Concernant nos enfants IEF (6.5 ans et 4.5 ans), je fais l'effort d'inviter régulièrement (aux vacances scolaires, le mercredi) les petites filles avec qui elles s'entendent bien (enfants de nos amis, de la paroisse).
Personnellement, je vois sûrement moins de monde que les parents d'enfants à l'école, mais ça ne me manque pas (question de caractère...) et là encore, la paroisse est très accueillante pour créer des liens.
Tout est l'intérêt de faire partie d'un réseau non-sco!!!
Nous sommes membre d'une asso non-sco et mes enfants voient leurs nombreux amis plusieurs fois dans la semaine. Ils ont pu créer de véritables amitiés! Ce qui n'était pas mon cas quand j'étais à l'école!
Chloé
@Chloé : "L'entre-soi est-il un risque de l'école à la maison, avec toute l'ignorance et les préjugés qui lui sont inhérents "...bien entendu que ce risque demeure! Dire le contraire serait malhonnête.

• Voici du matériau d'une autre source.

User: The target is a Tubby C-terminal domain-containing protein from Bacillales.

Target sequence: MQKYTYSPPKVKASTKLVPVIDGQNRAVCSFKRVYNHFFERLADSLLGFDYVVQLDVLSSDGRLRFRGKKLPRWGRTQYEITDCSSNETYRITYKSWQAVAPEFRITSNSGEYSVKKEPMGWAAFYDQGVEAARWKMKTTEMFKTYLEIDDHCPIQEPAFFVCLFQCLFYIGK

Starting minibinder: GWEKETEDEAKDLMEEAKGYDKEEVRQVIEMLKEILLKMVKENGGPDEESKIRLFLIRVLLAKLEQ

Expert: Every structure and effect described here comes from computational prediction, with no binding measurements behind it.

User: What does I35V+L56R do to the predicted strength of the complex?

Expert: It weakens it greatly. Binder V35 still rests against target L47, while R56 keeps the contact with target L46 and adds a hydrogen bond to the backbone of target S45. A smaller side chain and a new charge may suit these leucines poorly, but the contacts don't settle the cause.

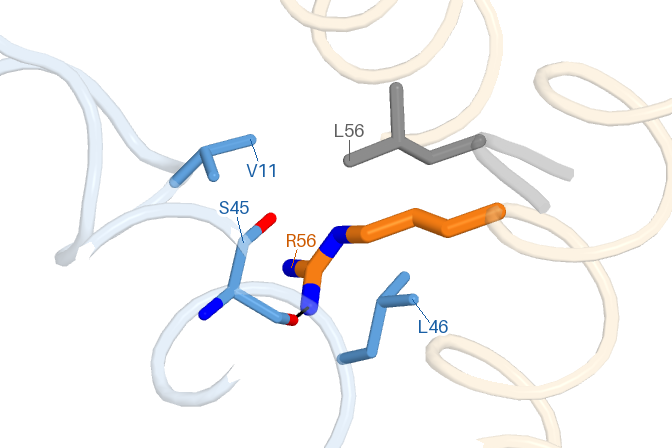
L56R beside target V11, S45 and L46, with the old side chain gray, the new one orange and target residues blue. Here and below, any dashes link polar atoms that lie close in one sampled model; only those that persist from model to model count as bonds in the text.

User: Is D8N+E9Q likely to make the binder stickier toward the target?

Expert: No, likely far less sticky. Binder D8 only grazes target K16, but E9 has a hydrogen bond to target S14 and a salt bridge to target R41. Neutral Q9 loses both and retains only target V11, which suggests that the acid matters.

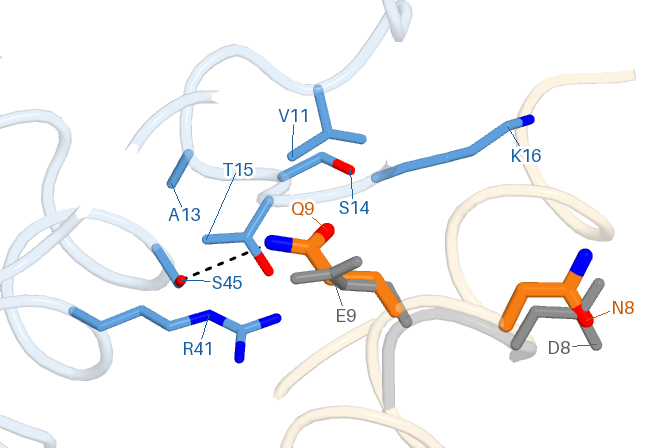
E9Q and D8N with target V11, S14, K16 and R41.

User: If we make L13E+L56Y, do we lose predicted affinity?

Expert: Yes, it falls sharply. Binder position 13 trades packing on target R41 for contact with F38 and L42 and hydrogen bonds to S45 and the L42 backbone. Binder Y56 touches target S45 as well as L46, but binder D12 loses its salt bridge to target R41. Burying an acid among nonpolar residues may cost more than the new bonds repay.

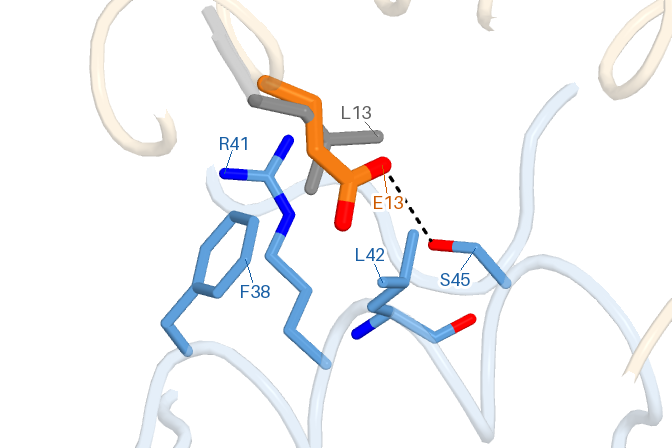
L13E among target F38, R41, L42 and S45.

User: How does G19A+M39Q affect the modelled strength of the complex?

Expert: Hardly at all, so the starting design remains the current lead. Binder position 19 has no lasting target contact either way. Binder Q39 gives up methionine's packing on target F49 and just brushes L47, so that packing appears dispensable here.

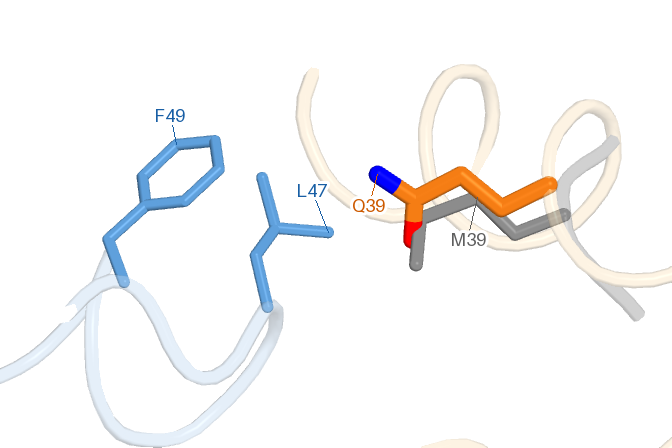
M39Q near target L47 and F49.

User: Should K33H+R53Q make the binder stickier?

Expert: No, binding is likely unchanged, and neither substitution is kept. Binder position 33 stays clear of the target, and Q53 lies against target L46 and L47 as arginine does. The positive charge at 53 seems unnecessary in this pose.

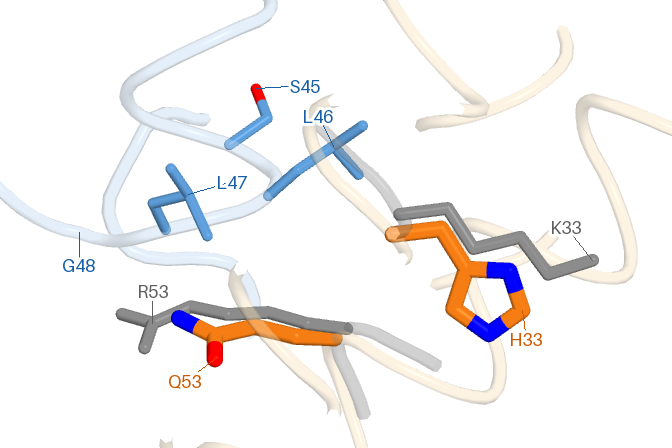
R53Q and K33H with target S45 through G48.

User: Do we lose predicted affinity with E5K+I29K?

La question est: est-ce gênant? et pour ma réponse pour faire court: au niveau du primaire, je pense et j'observe que l'isolement et l'entre-soi (suivant tous les critères mentionnés dans le billet et les commentaires comme fratrie ou pas, campagne ou ville etc...) ne sont pas un problème ; cela le devient au collège et encore plus au lycée.
Effectivement, l'IEF ne signifie pas forcément 0 amitié, ni l'école forcément une foule de chouettes amitiés (Ado, je n'ai pas su me faire d'amies au collège... car je n'en maîtrisais aucun code) mais il y a un risque / une absence d'opportunité.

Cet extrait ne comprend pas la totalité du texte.